• _Task description_: Retrieve all lines below that have the string "pose".

• _Collection entries_:

..........

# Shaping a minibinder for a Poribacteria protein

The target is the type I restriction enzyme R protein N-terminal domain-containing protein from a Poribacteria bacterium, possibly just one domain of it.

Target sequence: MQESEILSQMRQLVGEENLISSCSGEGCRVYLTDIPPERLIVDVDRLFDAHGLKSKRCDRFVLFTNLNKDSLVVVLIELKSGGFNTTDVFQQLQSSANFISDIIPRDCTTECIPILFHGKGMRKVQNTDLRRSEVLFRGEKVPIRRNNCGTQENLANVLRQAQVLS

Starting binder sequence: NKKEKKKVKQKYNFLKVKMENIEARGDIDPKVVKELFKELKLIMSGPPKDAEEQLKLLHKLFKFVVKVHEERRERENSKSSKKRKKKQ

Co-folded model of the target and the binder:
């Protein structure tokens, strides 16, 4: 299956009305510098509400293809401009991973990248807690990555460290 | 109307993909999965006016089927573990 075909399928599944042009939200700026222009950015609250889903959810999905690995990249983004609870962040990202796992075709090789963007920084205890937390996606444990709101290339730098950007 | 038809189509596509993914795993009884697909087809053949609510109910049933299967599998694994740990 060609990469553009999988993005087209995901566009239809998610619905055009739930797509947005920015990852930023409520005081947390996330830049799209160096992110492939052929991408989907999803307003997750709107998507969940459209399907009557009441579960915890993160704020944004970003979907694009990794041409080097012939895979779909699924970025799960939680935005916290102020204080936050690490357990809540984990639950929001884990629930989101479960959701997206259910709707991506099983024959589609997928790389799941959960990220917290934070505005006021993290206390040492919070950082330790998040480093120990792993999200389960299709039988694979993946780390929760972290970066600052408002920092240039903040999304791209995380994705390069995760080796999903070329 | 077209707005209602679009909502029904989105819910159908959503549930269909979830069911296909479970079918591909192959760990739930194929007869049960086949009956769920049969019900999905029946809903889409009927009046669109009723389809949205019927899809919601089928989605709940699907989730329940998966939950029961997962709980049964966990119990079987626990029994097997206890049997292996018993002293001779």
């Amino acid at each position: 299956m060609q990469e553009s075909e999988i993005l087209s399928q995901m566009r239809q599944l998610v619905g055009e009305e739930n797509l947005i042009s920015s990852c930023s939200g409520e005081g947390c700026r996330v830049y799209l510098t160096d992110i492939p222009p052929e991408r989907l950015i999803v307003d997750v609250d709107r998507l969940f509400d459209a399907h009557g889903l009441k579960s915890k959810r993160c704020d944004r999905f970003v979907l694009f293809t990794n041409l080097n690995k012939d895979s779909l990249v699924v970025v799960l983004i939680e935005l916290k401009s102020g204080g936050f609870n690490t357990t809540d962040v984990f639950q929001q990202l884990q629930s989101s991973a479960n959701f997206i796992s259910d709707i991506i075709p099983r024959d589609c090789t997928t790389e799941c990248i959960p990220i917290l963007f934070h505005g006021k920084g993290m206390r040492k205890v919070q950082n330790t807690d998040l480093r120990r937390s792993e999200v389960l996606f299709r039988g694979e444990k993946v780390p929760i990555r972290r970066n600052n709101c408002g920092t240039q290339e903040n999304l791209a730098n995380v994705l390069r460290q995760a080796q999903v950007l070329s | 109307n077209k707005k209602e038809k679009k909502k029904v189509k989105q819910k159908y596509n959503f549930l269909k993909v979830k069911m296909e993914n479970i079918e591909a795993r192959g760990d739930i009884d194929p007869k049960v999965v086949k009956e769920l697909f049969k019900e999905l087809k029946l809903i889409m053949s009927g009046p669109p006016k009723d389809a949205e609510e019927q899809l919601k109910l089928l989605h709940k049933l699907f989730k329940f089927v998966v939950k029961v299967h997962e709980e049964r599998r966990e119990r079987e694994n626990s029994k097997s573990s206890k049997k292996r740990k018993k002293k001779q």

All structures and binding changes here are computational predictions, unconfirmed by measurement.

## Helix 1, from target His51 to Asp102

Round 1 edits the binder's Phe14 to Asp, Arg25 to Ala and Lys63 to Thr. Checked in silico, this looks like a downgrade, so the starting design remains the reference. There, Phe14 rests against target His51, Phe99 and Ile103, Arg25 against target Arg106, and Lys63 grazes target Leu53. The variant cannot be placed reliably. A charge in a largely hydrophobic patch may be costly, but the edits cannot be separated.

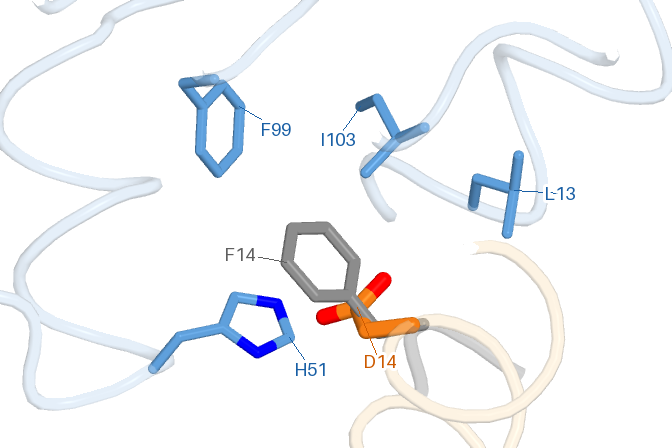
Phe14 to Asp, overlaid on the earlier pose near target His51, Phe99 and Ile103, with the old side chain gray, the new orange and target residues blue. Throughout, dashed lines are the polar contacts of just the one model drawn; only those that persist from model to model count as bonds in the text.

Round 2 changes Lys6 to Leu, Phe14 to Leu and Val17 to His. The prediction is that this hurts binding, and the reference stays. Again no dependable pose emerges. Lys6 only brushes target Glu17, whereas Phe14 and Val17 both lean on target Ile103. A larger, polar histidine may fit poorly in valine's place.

..........

• _Written reply_:
Phe14 to Asp, overlaid on the earlier pose near target His51, Phe99 and Ile103, with the old side chain gray, the new orange and target residues blue. Throughout, dashed lines are the polar contacts of just the one model drawn; only those that persist from model to model count as bonds in the text.
Round 2 changes Lys6 to Leu, Phe14 to Leu and Val17 to His. The prediction is that this hurts binding, and the reference stays. Again no dependable pose emerges. Lys6 only brushes target Glu17, whereas Phe14 and Val17 both lean on target Ile103. A larger, polar histidine may fit poorly in valine's place.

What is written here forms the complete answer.